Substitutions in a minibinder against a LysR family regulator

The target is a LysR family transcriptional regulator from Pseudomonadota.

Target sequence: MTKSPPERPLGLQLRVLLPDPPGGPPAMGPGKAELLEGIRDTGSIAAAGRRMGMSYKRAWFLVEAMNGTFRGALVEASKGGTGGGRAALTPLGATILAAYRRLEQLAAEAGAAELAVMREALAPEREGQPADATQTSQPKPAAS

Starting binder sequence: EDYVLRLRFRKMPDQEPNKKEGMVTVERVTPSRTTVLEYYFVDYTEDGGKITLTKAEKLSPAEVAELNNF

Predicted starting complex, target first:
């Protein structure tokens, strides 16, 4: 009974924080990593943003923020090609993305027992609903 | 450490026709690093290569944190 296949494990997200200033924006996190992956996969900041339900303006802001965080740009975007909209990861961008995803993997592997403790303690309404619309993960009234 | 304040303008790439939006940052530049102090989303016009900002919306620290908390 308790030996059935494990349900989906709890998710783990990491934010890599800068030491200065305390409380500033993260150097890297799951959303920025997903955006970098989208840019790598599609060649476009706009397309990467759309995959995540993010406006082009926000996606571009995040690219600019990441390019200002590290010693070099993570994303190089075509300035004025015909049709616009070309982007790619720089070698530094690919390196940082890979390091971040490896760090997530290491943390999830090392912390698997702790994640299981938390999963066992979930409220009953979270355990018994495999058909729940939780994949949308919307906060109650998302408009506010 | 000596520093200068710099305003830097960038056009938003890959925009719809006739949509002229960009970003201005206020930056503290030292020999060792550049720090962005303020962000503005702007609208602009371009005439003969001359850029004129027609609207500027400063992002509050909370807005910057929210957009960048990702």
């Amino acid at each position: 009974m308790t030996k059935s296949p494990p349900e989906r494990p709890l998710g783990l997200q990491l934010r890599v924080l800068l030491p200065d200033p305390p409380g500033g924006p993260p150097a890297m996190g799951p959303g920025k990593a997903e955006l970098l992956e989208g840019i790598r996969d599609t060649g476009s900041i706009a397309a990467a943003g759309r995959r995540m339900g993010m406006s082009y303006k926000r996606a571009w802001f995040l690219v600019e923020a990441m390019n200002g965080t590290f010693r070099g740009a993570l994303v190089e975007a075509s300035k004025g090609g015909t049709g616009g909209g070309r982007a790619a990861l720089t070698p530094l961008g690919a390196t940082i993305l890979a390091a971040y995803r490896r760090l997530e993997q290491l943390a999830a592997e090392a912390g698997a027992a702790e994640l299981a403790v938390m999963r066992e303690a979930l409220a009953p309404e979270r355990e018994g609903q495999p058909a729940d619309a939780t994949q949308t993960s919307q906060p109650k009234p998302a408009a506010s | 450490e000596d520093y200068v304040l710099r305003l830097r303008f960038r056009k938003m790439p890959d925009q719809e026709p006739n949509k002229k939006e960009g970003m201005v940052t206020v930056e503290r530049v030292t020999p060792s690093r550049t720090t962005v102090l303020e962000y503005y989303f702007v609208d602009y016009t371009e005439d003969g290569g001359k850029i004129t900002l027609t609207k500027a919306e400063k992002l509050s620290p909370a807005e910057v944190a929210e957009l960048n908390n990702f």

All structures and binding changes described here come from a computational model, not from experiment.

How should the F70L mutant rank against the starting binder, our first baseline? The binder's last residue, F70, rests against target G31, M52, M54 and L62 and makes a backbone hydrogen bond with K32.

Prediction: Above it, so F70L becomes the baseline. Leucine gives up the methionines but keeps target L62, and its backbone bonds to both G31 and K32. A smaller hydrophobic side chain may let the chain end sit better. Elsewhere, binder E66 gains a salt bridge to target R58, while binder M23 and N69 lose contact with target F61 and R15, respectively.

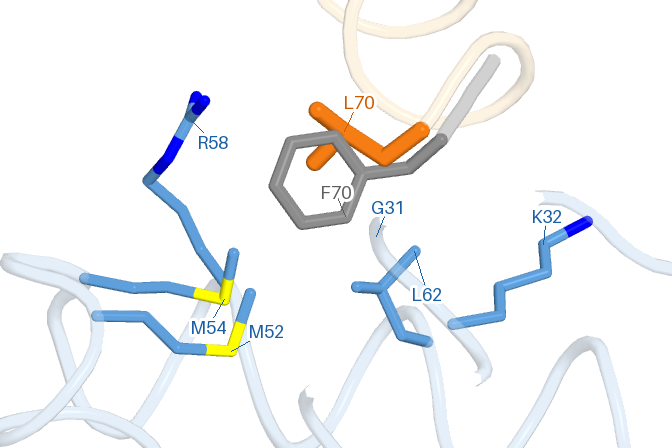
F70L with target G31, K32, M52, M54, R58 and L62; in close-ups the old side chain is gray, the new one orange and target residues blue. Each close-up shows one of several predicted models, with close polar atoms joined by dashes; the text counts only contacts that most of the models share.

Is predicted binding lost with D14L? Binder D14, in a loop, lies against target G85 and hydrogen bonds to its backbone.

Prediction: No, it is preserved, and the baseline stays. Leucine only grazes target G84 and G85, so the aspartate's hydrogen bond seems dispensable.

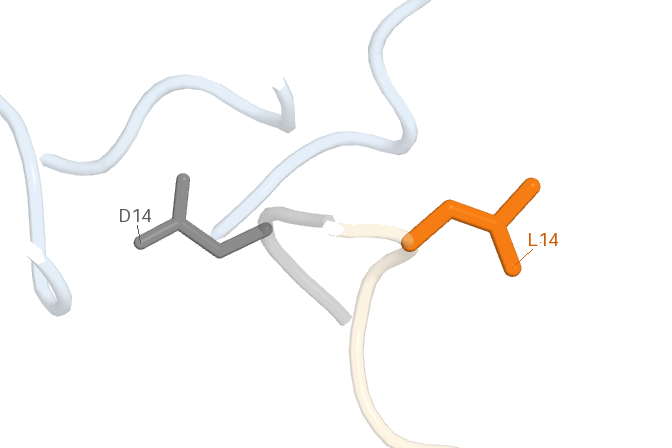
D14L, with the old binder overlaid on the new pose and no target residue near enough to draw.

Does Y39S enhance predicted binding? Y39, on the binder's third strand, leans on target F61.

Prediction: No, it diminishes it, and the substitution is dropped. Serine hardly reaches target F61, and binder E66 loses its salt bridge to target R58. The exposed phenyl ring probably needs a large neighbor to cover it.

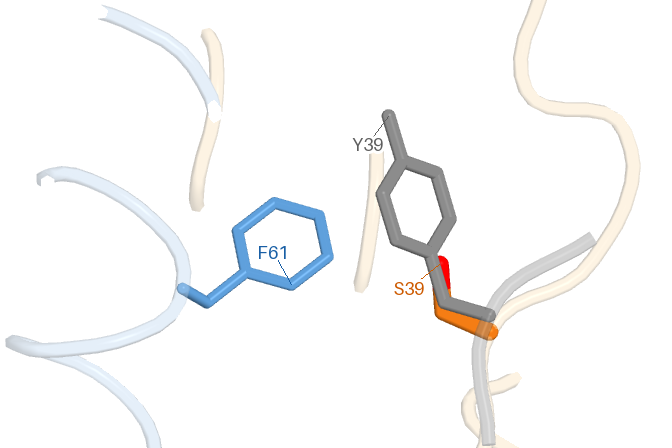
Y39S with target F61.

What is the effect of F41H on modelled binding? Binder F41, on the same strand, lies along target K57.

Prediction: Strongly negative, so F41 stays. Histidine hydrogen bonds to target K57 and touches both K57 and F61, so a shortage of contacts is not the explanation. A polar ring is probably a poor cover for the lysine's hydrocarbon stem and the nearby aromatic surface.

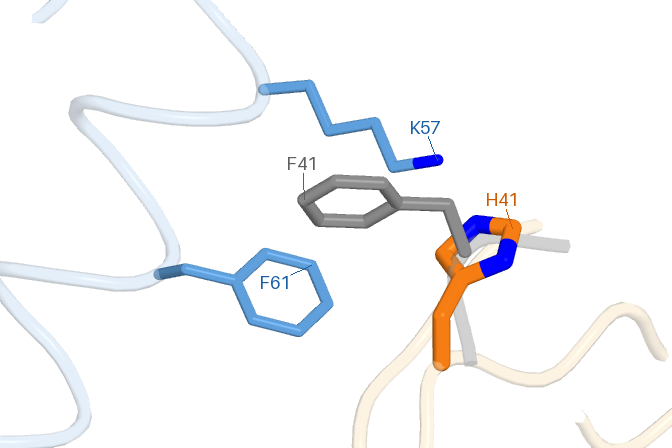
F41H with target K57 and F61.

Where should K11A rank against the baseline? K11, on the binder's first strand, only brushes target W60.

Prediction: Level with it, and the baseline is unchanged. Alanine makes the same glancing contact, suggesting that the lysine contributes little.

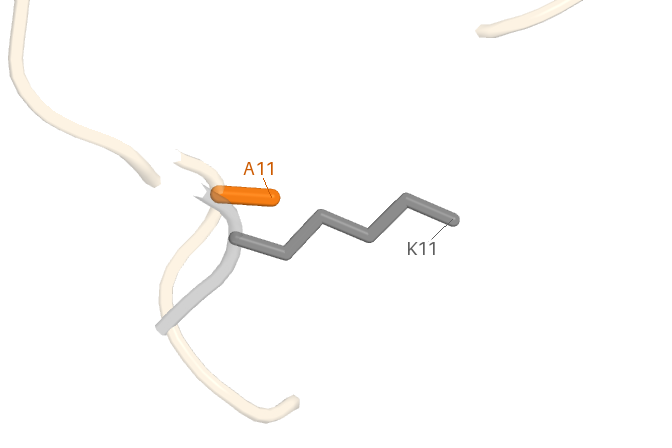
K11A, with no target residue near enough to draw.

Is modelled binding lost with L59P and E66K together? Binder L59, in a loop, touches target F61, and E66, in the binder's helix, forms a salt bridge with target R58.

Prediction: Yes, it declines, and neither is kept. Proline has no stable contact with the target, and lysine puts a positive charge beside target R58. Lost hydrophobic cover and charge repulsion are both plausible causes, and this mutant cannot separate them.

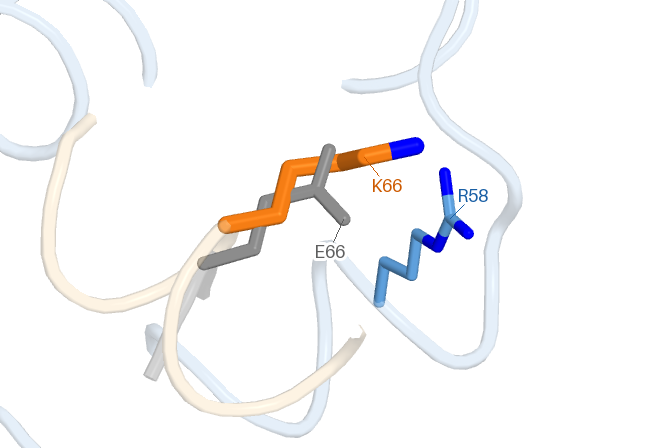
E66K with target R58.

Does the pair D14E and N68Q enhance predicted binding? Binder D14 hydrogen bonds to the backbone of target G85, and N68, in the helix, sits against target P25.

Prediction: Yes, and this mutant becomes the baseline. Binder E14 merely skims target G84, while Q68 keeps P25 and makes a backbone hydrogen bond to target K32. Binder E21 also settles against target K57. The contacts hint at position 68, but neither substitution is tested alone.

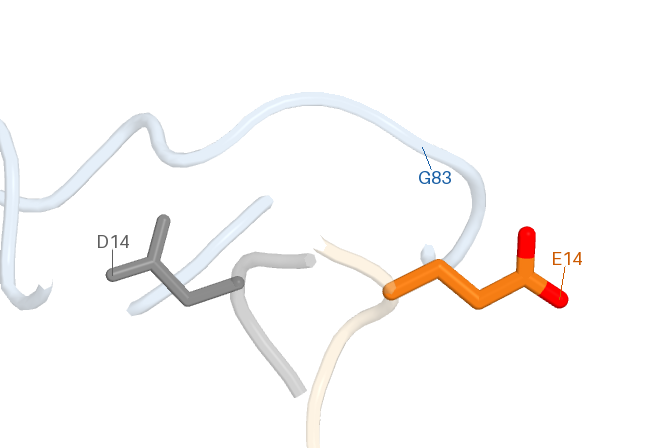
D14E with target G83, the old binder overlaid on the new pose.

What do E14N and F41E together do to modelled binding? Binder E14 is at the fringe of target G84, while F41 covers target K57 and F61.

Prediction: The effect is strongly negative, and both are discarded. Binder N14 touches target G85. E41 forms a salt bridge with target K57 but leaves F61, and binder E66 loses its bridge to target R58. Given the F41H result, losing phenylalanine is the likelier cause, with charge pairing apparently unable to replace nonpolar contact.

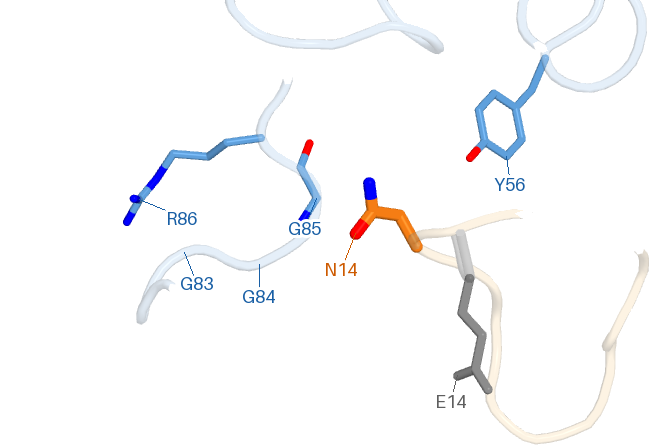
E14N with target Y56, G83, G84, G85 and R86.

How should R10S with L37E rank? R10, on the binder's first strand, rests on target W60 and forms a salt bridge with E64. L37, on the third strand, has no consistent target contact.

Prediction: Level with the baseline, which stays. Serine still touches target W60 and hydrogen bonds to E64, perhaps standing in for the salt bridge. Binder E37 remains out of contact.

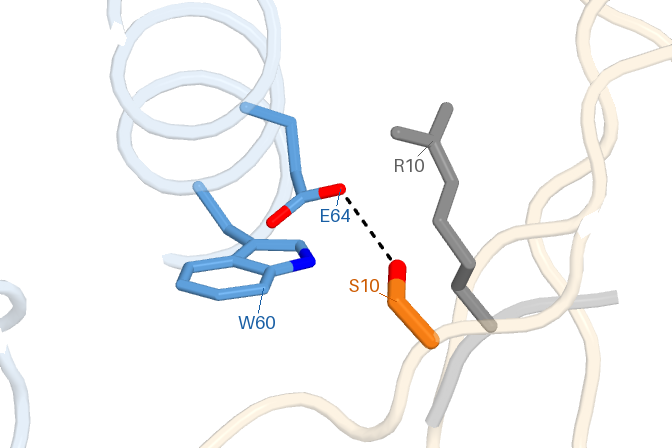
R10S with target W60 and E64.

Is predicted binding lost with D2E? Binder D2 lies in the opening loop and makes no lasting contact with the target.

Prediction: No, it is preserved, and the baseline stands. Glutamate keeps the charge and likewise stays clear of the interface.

-------

**TASK PROMPT**
In the entries above, find the line containing "Prediction: Yes, and", then please retype it and every line after it through the last, exactly as written, omitting pictures.

**WRITTEN RESPONSE**
Prediction: Yes, and this mutant becomes the baseline. Binder E14 merely skims target G84, while Q68 keeps P25 and makes a backbone hydrogen bond to target K32. Binder E21 also settles against target K57. The contacts hint at position 68, but neither substitution is tested alone.

D14E with target G83, the old binder overlaid on the new pose.

What do E14N and F41E together do to modelled binding? Binder E14 is at the fringe of target G84, while F41 covers target K57 and F61.

Prediction: The effect is strongly negative, and both are discarded. Binder N14 touches target G85. E41 forms a salt bridge with target K57 but leaves F61, and binder E66 loses its bridge to target R58. Given the F41H result, losing phenylalanine is the likelier cause, with charge pairing apparently unable to replace nonpolar contact.

E14N with target Y56, G83, G84, G85 and R86.

How should R10S with L37E rank? R10, on the binder's first strand, rests on target W60 and forms a salt bridge with E64. L37, on the third strand, has no consistent target contact.

Prediction: Level with the baseline, which stays. Serine still touches target W60 and hydrogen bonds to E64, perhaps standing in for the salt bridge. Binder E37 remains out of contact.

R10S with target W60 and E64.

Is predicted binding lost with D2E? Binder D2 lies in the opening loop and makes no lasting contact with the target.

Prediction: No, it is preserved, and the baseline stands. Glutamate keeps the charge and likewise stays clear of the interface.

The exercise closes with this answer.